As of: 11/20/2021 5:56 a.m.

More and more attacks on the population have triggered a wave of refugees in the DR Congo. Most recently, the infamous M23 marched in – a militia that actually has a peace agreement with the government.

By Norbert Hahn, ARD Studio Nairobi

Their belongings, tied in brightly colored cloths, transported on their heads across a border that they had passed in the other direction a few days ago: the women from the region around Bunagana, in the east of the Democratic Republic of the Congo, know their way. They know where to run when the gun thunder gets louder and the fear unbearable. If there are rebels on the march again, it goes over to Uganda. When it gets quiet, it goes back to the DR Congo.

Norbert Hahn
ARD-Studio Nairobi

The most necessary belongings on their heads: women like Neema Sifa flee from the DR Congo, sometimes several times across the border to Uganda – and back.

“We have just walked ten kilometers,” says Neema Sifa when she arrives in her village of Tshanzu on the Congolese side of the border. When she enters her house with her six children, she already knows what to expect: “Everything I have is gone. Thieves broke into my house before the rebels,” says Sifa. “Mattresses and chairs are gone too. The authorities should help us.” But the authorities are happy that they were able to repel the attackers at all.

Militia M23 causes panic

“The rebels came from Rwanda and went back to Rwanda,” says Colonel Luc Nyengele Bakole, local army spokesman. “We have called on the people to remain calm. They have their army and police to protect them.”

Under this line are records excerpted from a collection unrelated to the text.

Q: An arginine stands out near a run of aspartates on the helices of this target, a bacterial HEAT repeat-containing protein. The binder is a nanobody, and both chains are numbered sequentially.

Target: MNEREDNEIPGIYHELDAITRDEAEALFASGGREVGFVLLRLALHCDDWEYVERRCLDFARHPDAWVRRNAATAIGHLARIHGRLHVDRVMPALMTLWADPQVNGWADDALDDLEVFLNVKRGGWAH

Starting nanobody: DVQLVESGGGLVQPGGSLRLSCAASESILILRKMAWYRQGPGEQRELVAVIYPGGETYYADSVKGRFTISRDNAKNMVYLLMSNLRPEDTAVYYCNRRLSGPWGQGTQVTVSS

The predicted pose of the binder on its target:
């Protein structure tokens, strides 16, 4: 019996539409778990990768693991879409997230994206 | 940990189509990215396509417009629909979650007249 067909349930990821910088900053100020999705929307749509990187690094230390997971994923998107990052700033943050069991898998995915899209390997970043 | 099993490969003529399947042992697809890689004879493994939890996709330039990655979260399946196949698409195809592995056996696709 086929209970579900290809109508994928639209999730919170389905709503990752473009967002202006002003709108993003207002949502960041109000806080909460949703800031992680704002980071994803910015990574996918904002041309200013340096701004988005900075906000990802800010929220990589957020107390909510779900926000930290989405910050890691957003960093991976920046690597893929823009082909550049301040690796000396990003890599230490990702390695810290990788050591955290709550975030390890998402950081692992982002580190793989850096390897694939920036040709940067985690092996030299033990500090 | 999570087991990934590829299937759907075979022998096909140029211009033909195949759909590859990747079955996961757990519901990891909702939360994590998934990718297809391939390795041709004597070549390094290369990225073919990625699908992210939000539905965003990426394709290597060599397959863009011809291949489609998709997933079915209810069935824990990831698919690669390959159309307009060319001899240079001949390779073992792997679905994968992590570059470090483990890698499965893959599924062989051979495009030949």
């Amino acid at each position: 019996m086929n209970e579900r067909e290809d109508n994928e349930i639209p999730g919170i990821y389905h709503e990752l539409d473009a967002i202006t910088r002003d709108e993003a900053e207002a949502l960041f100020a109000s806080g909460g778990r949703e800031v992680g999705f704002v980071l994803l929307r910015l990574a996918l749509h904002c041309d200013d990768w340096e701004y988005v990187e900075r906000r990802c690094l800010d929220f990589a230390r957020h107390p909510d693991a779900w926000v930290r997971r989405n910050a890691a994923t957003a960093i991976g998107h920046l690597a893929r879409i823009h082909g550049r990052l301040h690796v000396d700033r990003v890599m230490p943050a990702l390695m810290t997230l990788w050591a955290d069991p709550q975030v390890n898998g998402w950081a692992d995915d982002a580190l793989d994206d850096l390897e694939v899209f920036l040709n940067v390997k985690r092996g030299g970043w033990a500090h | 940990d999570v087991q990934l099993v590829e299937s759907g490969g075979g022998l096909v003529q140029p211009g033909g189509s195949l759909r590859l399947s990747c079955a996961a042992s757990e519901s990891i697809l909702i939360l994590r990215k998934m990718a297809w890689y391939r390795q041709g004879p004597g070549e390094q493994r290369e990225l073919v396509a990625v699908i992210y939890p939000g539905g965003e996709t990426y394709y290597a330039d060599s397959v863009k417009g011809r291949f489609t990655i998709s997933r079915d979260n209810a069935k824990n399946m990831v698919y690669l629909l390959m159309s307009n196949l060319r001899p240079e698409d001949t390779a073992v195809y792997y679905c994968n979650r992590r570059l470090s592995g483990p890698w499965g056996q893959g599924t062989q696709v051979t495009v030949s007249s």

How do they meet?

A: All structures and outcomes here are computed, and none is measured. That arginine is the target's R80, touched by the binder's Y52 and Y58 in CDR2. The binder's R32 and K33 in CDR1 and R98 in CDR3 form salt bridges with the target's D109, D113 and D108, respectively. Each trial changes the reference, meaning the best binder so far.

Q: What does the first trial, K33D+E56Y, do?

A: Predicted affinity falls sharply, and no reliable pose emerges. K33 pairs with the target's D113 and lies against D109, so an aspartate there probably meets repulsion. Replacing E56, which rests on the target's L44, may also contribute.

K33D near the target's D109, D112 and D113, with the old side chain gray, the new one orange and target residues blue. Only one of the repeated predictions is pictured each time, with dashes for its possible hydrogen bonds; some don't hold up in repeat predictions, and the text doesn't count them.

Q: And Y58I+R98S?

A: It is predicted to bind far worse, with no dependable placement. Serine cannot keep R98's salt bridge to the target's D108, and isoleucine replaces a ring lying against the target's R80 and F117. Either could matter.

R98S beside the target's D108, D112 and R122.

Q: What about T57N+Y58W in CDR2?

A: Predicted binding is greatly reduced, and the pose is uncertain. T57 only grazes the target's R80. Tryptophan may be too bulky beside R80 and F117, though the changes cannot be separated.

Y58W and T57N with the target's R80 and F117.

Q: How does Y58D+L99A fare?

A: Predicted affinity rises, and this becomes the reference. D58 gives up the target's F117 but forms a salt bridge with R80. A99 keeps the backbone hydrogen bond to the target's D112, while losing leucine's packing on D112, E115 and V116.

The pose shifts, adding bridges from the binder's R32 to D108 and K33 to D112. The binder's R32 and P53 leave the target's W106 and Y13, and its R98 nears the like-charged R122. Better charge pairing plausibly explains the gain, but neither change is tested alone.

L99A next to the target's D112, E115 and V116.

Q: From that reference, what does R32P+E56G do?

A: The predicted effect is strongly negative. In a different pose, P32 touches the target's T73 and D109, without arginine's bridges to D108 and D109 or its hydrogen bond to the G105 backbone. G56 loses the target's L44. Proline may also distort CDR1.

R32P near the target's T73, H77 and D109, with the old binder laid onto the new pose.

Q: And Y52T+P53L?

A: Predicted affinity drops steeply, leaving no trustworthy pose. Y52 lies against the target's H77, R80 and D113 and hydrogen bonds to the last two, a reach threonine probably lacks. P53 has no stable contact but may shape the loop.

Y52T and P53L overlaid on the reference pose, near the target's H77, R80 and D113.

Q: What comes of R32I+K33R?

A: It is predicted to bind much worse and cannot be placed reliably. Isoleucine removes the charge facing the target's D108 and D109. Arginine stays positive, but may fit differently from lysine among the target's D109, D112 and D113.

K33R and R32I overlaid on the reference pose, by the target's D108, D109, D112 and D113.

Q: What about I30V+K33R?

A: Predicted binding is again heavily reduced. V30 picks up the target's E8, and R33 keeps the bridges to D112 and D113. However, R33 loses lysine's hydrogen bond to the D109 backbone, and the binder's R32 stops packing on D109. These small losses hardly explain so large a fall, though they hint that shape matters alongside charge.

It is often not that far. Even the first reports that the attackers could be the notorious M23 militia group had panicked the region. After just a few hours, 5,000 people were on the run. The Congolese government had actually signed a peace agreement with the M23. Because the government is still not adhering to it, this incident has now occurred, according to the leadership of the group.

The horror has long since become part of everyday life in Eastern Congo: That is why there are now five million refugees in the country, and another million have left the Congo. In the first half of this year alone, over 1.3 million people fled within the country – more than anywhere else on the continent, complains the UN refugee agency UNHCR.

Colonel Luc Nyengele Bakole assures that the authorities are protecting the population. But she doesn’t feel safe – and flees again and again.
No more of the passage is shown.